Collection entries
= Beginning of Section =
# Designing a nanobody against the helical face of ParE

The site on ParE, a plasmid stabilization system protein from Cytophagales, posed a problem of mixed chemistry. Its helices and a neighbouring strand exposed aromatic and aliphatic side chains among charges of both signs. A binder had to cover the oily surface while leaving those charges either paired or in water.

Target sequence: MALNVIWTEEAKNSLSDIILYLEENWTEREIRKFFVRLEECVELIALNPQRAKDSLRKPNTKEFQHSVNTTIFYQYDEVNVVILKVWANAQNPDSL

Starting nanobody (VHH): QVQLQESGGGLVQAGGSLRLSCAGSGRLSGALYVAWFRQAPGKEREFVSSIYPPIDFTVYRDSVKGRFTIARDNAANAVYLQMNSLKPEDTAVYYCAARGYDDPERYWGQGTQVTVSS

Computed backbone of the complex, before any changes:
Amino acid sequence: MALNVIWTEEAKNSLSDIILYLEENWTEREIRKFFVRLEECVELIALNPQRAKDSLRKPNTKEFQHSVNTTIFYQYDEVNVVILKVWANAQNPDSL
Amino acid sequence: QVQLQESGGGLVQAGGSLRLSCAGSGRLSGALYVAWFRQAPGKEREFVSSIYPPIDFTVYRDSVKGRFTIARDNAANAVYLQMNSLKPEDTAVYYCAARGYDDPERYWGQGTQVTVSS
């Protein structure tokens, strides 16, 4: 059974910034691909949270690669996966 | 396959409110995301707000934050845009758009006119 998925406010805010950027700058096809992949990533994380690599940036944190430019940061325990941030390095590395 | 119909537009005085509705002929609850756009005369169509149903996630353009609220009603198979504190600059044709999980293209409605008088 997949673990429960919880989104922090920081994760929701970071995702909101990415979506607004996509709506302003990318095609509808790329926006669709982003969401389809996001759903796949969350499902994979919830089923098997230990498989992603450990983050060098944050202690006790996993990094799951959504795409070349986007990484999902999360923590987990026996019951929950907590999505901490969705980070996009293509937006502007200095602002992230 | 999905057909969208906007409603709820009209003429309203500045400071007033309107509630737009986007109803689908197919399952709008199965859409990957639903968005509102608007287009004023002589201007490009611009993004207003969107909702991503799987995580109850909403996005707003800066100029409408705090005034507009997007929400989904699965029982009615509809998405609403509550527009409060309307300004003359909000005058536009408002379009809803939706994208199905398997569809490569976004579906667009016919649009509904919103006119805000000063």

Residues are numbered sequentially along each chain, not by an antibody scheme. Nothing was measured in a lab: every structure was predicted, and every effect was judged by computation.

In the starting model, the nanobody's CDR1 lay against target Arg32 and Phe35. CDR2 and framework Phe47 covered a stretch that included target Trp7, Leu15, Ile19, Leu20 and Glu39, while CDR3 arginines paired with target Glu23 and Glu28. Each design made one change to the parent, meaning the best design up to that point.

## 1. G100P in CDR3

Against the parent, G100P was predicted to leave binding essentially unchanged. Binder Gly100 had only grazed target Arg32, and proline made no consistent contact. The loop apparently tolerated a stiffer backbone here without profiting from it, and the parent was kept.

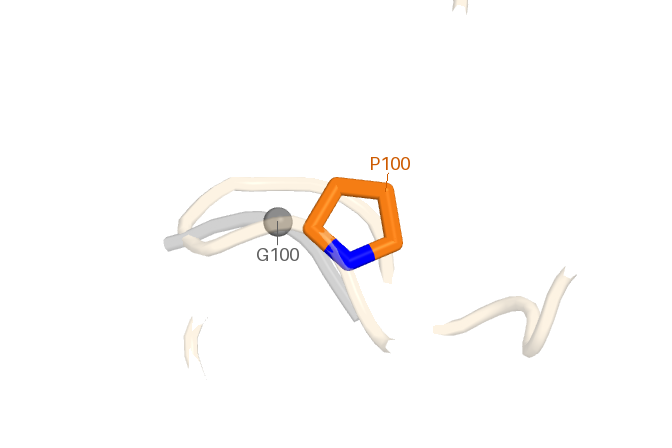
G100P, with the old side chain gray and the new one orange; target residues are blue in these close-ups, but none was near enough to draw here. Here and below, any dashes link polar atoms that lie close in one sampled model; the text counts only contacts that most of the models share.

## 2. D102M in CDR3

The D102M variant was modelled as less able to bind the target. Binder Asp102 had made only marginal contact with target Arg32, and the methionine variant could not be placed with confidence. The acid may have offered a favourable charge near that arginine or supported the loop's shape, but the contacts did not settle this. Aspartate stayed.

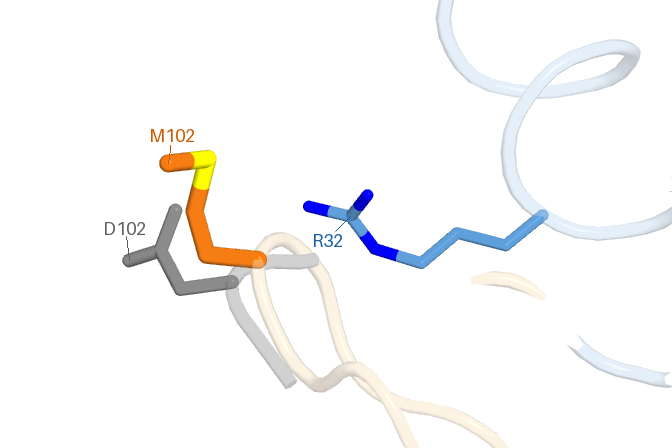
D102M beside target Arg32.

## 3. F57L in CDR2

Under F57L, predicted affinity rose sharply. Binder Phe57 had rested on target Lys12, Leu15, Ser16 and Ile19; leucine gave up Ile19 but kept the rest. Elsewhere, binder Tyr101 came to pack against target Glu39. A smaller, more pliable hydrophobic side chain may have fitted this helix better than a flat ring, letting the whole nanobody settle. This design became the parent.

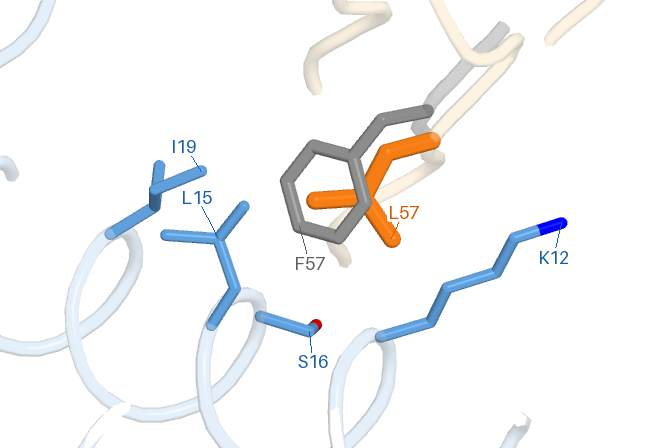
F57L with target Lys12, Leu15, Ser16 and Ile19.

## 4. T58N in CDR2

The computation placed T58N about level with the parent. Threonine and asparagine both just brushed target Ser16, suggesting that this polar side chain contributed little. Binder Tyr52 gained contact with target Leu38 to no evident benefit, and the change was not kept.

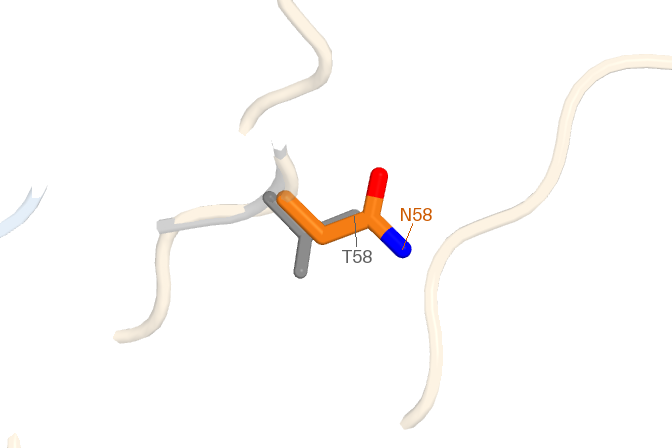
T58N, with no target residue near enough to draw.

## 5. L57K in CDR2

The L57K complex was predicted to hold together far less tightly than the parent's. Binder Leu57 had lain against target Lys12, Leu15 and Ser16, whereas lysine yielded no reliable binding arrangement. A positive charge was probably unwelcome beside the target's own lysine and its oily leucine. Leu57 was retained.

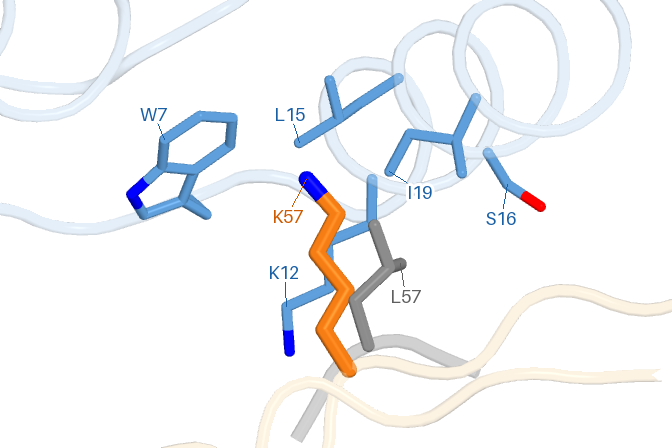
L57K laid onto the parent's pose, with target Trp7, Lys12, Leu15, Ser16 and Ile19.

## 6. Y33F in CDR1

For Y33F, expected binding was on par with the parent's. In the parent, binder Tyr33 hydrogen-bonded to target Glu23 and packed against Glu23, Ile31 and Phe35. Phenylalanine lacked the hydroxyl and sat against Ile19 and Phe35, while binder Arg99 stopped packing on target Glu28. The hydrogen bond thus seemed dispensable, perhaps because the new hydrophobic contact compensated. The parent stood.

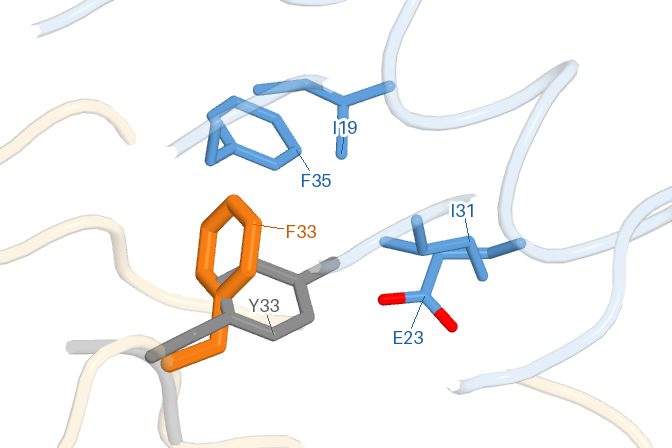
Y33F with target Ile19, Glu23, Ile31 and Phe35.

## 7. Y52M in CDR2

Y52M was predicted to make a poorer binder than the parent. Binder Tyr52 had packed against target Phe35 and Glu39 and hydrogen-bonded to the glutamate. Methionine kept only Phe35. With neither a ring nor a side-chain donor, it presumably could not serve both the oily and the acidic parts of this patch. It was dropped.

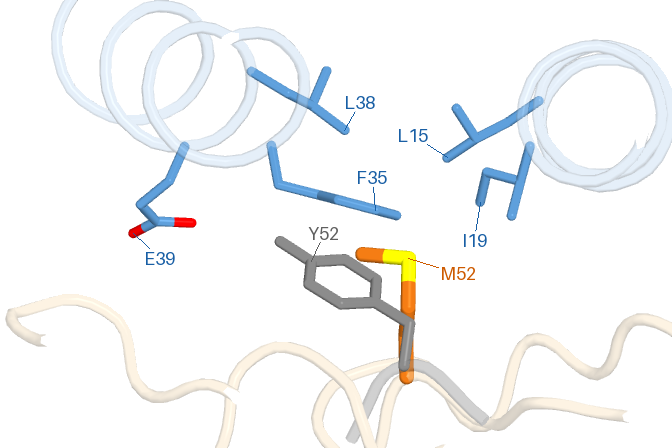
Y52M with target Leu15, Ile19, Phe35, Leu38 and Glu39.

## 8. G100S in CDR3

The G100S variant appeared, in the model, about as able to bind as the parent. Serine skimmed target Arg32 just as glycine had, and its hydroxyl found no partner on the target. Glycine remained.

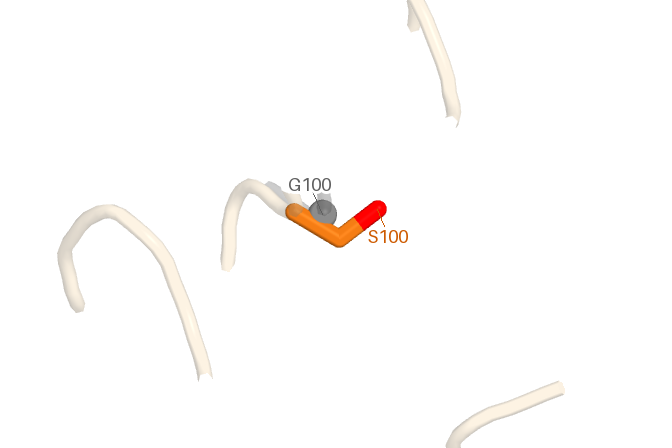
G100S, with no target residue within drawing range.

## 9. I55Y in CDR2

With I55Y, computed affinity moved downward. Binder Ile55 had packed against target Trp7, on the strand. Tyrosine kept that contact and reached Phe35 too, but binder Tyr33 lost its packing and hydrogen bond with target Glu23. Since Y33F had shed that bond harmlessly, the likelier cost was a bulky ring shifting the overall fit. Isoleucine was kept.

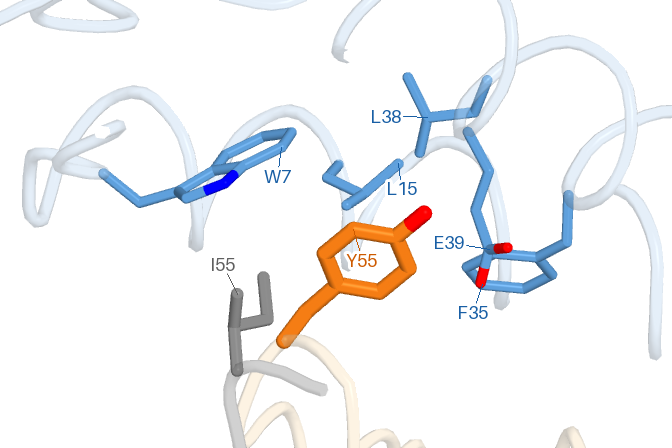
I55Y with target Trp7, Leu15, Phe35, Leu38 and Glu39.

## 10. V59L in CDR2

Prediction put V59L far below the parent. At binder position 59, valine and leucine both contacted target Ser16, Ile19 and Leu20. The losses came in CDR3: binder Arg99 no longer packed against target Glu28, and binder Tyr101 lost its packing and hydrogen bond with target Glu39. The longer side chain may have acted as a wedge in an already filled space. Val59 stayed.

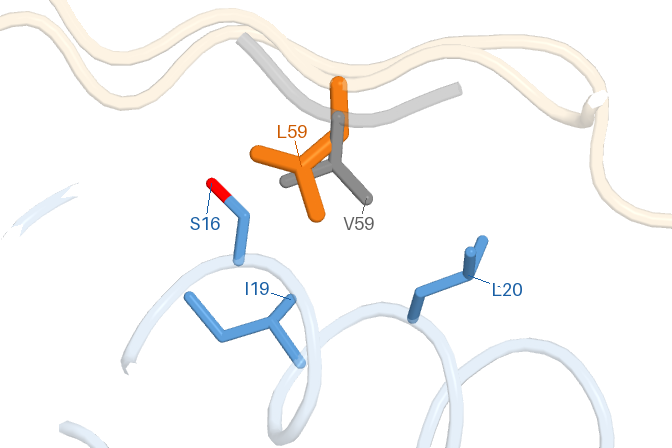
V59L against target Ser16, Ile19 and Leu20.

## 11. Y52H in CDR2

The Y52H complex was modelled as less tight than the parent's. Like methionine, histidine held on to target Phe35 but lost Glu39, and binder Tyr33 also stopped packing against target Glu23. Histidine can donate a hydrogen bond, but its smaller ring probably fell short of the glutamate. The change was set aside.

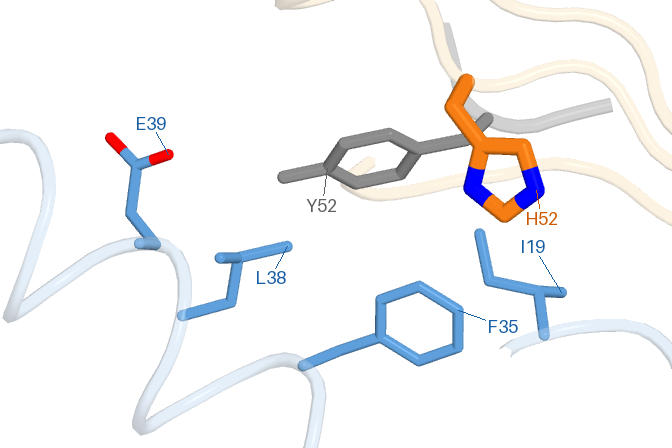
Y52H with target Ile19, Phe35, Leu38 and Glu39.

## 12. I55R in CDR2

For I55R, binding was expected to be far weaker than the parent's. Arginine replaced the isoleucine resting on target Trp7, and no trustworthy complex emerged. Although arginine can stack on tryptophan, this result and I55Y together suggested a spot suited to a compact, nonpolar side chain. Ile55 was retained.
= End of Section =
▸ Activity
If the string "both" appears in a line of the entries, report the line.

▸ Output
The site on ParE, a plasmid stabilization system protein from Cytophagales, posed a problem of mixed chemistry. Its helices and a neighbouring strand exposed aromatic and aliphatic side chains among charges of both signs. A binder had to cover the oily surface while leaving those charges either paired or in water.
The computation placed T58N about level with the parent. Threonine and asparagine both just brushed target Ser16, suggesting that this polar side chain contributed little. Binder Tyr52 gained contact with target Leu38 to no evident benefit, and the change was not kept.
Y52M was predicted to make a poorer binder than the parent. Binder Tyr52 had packed against target Phe35 and Glu39 and hydrogen-bonded to the glutamate. Methionine kept only Phe35. With neither a ring nor a side-chain donor, it presumably could not serve both the oily and the acidic parts of this patch. It was dropped.
Prediction put V59L far below the parent. At binder position 59, valine and leucine both contacted target Ser16, Ile19 and Leu20. The losses came in CDR3: binder Arg99 no longer packed against target Glu28, and binder Tyr101 lost its packing and hydrogen bond with target Glu39. The longer side chain may have acted as a wedge in an already filled space. Val59 stayed.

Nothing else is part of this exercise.